> EXERCISE PROMPT
How many lines of the data contain the string "first"? Write the number and nothing more.

[Records from a collection]
===

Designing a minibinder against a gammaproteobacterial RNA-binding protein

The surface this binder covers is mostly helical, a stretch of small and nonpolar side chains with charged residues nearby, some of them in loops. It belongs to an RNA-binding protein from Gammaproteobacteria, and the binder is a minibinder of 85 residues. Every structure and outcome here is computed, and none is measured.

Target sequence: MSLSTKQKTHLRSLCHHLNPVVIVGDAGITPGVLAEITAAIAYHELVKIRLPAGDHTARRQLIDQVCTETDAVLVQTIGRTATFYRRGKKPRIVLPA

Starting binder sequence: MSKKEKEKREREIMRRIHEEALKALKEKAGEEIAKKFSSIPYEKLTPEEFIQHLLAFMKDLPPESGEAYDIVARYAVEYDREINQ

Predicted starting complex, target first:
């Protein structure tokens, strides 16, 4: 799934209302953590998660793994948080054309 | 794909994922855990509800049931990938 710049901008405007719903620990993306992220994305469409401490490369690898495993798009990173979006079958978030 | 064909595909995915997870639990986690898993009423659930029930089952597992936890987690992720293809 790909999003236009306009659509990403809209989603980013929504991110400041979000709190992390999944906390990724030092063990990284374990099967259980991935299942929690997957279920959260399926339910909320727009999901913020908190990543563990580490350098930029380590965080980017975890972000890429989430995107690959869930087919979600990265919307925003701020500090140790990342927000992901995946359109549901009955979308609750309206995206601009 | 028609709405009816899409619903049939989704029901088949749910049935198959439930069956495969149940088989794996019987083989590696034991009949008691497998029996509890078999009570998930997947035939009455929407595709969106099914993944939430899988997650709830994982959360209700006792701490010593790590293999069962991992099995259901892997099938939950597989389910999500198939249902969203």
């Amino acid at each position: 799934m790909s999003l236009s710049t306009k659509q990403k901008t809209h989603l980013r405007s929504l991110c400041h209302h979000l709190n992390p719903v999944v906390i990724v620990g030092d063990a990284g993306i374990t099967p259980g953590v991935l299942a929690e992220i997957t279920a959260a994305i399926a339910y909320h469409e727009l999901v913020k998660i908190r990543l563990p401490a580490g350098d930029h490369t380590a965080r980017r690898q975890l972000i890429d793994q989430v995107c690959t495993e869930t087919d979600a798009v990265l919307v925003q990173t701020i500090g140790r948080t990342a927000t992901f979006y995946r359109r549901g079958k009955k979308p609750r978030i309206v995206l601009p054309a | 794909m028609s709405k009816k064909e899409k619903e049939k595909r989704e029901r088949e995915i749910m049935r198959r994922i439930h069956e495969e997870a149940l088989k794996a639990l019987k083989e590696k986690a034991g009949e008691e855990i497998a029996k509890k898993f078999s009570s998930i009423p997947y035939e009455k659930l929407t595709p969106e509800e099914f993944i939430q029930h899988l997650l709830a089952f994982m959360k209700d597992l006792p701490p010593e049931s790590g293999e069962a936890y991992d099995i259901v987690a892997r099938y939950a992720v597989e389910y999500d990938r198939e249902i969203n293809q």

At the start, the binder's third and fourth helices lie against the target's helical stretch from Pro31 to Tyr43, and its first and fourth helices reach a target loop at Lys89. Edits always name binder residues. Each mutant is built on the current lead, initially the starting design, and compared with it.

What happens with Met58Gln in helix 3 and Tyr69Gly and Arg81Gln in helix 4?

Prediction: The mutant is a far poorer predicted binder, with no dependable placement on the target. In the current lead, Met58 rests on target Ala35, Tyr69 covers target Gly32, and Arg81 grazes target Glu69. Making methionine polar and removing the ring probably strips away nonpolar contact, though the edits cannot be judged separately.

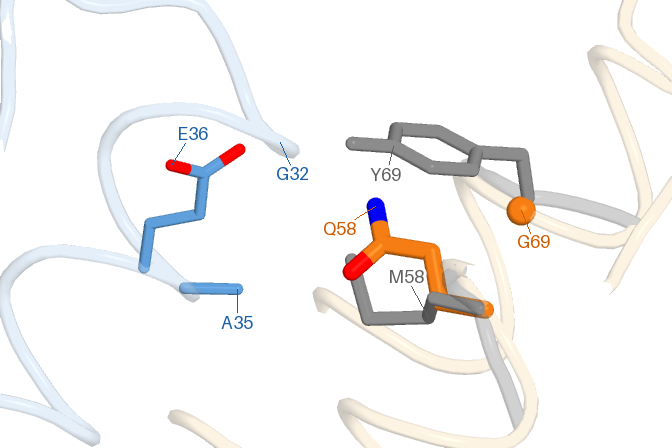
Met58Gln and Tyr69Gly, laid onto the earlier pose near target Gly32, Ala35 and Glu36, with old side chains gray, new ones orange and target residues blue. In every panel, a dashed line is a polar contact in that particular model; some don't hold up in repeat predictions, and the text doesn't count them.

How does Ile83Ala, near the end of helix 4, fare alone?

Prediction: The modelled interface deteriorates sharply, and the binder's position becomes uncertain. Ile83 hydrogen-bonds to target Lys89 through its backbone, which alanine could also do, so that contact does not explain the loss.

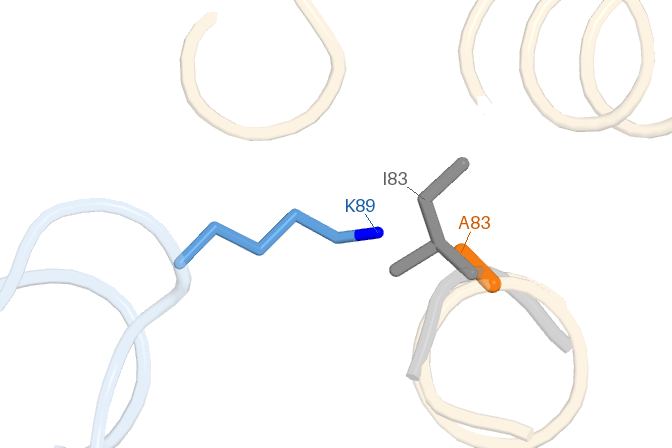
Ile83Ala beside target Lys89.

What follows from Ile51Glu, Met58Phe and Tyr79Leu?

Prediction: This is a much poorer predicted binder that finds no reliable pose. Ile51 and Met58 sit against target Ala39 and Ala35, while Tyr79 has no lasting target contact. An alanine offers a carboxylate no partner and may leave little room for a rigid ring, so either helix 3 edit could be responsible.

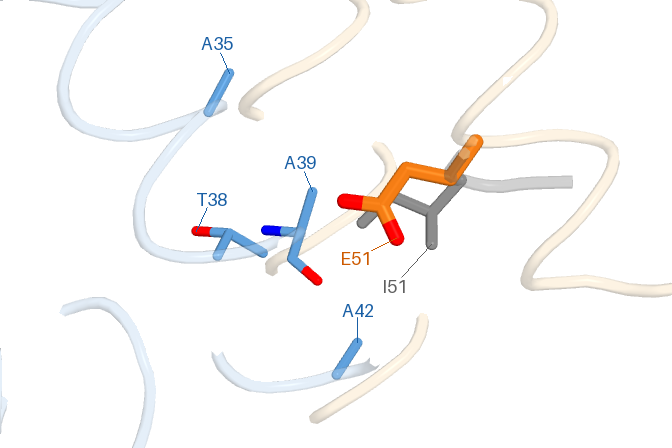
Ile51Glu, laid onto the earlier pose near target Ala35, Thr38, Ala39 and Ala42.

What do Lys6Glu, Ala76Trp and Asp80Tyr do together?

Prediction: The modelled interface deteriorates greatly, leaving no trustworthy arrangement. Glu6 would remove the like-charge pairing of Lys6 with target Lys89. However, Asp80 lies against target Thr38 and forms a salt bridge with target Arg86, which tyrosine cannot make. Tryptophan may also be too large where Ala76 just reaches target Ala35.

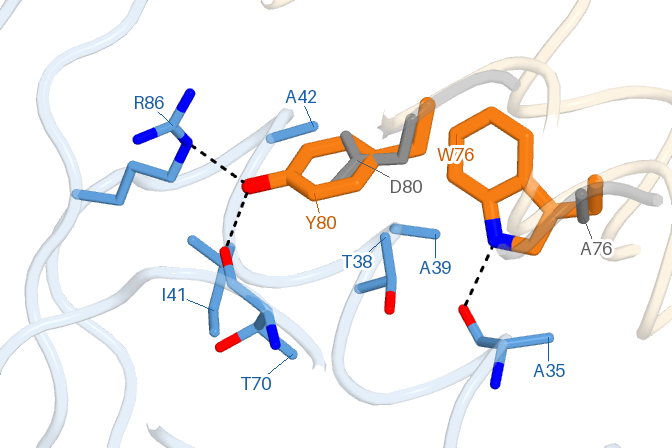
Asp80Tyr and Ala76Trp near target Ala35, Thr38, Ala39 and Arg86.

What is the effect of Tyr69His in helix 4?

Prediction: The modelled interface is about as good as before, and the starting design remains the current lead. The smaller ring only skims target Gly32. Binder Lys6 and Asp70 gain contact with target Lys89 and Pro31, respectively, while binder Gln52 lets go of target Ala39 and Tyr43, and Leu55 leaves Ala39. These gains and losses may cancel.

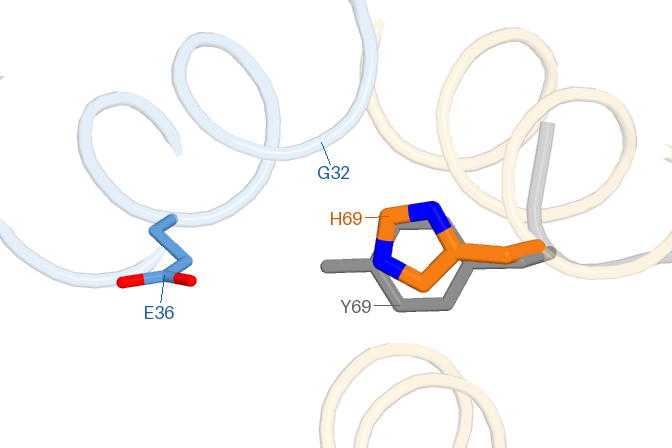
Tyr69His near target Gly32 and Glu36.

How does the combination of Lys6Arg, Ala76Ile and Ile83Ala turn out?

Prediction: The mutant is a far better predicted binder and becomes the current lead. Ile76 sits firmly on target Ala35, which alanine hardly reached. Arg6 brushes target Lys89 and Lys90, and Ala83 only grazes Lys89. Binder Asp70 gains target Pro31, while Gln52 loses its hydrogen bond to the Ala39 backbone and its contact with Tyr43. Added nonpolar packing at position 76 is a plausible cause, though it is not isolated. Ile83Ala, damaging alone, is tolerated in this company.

===

> EXERCISE RESPONSE
2